BEGIN Extracted information

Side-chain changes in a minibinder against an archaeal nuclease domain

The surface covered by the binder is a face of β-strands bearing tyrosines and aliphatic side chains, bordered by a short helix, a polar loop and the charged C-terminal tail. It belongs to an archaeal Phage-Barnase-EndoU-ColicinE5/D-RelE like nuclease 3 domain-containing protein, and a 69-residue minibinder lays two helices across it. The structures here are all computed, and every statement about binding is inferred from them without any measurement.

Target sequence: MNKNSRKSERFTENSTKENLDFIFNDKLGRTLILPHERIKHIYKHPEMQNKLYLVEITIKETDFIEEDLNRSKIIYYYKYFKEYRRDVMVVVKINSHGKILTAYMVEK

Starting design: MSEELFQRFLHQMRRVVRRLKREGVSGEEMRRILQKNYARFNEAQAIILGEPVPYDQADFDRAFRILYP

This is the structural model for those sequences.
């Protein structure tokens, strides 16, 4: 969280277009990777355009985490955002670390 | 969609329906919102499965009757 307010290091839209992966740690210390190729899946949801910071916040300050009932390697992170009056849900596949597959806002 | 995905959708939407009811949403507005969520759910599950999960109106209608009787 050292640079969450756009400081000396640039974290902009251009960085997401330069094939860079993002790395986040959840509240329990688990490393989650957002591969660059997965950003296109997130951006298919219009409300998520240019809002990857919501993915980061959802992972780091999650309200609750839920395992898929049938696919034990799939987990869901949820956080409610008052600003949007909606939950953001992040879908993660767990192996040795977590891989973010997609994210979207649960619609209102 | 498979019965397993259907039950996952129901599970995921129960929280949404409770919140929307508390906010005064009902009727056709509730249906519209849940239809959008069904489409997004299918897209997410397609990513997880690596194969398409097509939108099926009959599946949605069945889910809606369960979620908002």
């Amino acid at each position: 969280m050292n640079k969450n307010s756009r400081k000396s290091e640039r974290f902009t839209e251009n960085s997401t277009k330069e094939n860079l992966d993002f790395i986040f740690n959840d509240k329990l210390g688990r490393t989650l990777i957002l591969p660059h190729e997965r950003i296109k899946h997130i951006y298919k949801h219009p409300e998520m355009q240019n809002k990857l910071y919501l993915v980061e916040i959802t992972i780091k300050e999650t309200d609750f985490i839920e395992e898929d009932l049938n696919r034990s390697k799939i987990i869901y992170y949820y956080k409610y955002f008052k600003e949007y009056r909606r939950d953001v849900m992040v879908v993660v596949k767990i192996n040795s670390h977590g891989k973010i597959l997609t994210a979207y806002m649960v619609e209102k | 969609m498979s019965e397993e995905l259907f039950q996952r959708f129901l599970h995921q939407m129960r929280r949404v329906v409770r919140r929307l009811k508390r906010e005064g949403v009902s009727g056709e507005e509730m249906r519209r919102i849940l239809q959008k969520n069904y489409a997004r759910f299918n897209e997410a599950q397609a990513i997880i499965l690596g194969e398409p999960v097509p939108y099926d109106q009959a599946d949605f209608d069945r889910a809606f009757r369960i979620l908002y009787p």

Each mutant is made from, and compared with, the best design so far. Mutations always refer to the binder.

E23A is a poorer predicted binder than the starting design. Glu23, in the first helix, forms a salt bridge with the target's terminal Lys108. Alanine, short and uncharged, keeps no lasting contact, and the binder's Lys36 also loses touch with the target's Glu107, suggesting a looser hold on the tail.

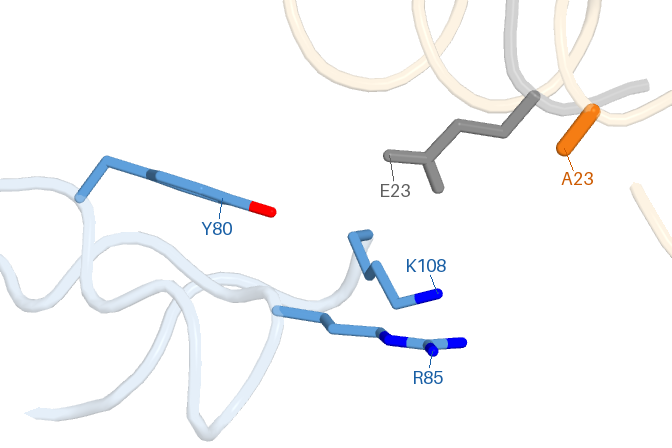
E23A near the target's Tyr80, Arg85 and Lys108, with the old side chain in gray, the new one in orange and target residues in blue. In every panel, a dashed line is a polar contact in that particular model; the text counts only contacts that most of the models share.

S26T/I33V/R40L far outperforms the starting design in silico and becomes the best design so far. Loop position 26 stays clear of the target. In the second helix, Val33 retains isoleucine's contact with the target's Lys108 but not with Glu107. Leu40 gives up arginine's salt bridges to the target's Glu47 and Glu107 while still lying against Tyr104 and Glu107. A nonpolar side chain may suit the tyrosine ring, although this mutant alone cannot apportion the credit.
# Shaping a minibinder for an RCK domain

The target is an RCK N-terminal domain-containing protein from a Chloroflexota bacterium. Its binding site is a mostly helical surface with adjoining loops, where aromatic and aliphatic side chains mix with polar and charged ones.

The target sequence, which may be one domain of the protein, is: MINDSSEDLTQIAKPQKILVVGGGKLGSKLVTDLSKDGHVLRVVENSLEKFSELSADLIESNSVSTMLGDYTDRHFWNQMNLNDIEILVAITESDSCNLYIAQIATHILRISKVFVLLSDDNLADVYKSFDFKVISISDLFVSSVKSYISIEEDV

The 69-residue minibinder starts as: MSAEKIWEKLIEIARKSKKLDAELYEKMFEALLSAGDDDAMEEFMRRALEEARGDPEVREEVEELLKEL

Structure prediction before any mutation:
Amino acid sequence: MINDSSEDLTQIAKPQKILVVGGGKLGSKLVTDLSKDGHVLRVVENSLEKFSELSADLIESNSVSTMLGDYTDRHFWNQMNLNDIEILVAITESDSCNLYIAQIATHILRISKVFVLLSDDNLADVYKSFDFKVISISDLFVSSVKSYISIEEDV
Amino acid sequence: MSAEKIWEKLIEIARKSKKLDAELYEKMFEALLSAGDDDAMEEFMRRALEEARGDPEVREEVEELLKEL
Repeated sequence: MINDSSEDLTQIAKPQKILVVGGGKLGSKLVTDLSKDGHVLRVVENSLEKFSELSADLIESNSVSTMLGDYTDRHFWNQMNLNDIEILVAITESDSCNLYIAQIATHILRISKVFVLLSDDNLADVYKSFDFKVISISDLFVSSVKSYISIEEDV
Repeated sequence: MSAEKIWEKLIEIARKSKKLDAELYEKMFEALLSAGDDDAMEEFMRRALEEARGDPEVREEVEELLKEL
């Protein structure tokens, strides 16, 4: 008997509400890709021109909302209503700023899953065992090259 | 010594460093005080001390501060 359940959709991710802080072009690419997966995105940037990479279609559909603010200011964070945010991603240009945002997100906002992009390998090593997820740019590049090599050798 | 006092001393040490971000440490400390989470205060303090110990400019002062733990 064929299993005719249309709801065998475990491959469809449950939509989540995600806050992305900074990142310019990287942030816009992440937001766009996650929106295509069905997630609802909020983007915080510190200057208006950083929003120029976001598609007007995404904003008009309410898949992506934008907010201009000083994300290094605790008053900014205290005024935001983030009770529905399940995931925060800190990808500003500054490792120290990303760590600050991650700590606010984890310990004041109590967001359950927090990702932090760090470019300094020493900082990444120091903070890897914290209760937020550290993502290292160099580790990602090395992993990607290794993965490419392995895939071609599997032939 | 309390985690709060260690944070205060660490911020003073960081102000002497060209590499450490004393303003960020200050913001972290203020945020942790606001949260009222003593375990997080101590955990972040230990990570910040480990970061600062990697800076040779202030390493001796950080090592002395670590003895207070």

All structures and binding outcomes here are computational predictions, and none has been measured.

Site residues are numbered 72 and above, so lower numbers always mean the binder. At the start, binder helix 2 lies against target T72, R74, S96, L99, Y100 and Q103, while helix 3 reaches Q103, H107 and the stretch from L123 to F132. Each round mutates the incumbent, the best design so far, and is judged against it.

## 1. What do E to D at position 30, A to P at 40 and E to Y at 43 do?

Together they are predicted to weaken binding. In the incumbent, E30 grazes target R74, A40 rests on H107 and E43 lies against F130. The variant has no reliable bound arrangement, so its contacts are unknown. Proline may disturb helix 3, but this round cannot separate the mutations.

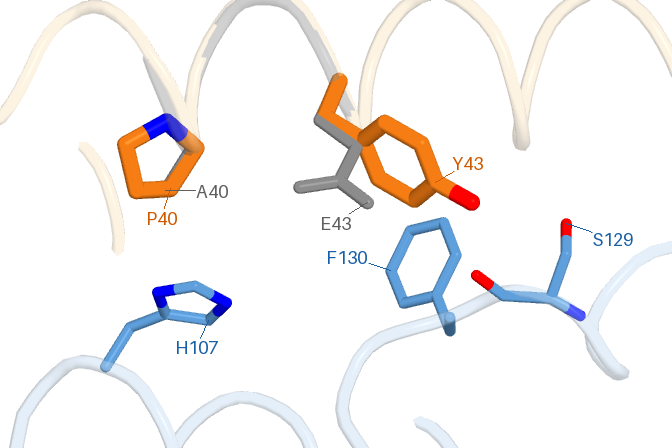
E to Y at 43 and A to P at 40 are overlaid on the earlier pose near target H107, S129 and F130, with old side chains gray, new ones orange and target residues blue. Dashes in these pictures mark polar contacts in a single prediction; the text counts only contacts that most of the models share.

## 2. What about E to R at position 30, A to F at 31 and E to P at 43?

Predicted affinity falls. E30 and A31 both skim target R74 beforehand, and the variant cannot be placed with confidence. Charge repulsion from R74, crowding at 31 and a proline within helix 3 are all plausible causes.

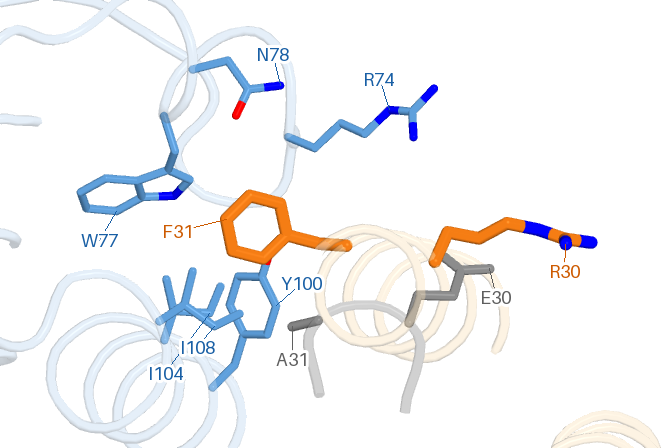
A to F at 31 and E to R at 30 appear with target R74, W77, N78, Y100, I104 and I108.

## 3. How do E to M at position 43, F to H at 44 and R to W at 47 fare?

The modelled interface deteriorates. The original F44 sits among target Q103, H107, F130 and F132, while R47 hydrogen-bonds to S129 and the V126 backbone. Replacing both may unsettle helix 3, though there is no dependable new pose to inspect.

END Extracted information

▶ _What is required_
Pull every line containing "archaeal" from the material above.

▶ _Response to the exercise_
Side-chain changes in a minibinder against an archaeal nuclease domain
The surface covered by the binder is a face of β-strands bearing tyrosines and aliphatic side chains, bordered by a short helix, a polar loop and the charged C-terminal tail. It belongs to an archaeal Phage-Barnase-EndoU-ColicinE5/D-RelE like nuclease 3 domain-containing protein, and a 69-residue minibinder lays two helices across it. The structures here are all computed, and every statement about binding is inferred from them without any measurement.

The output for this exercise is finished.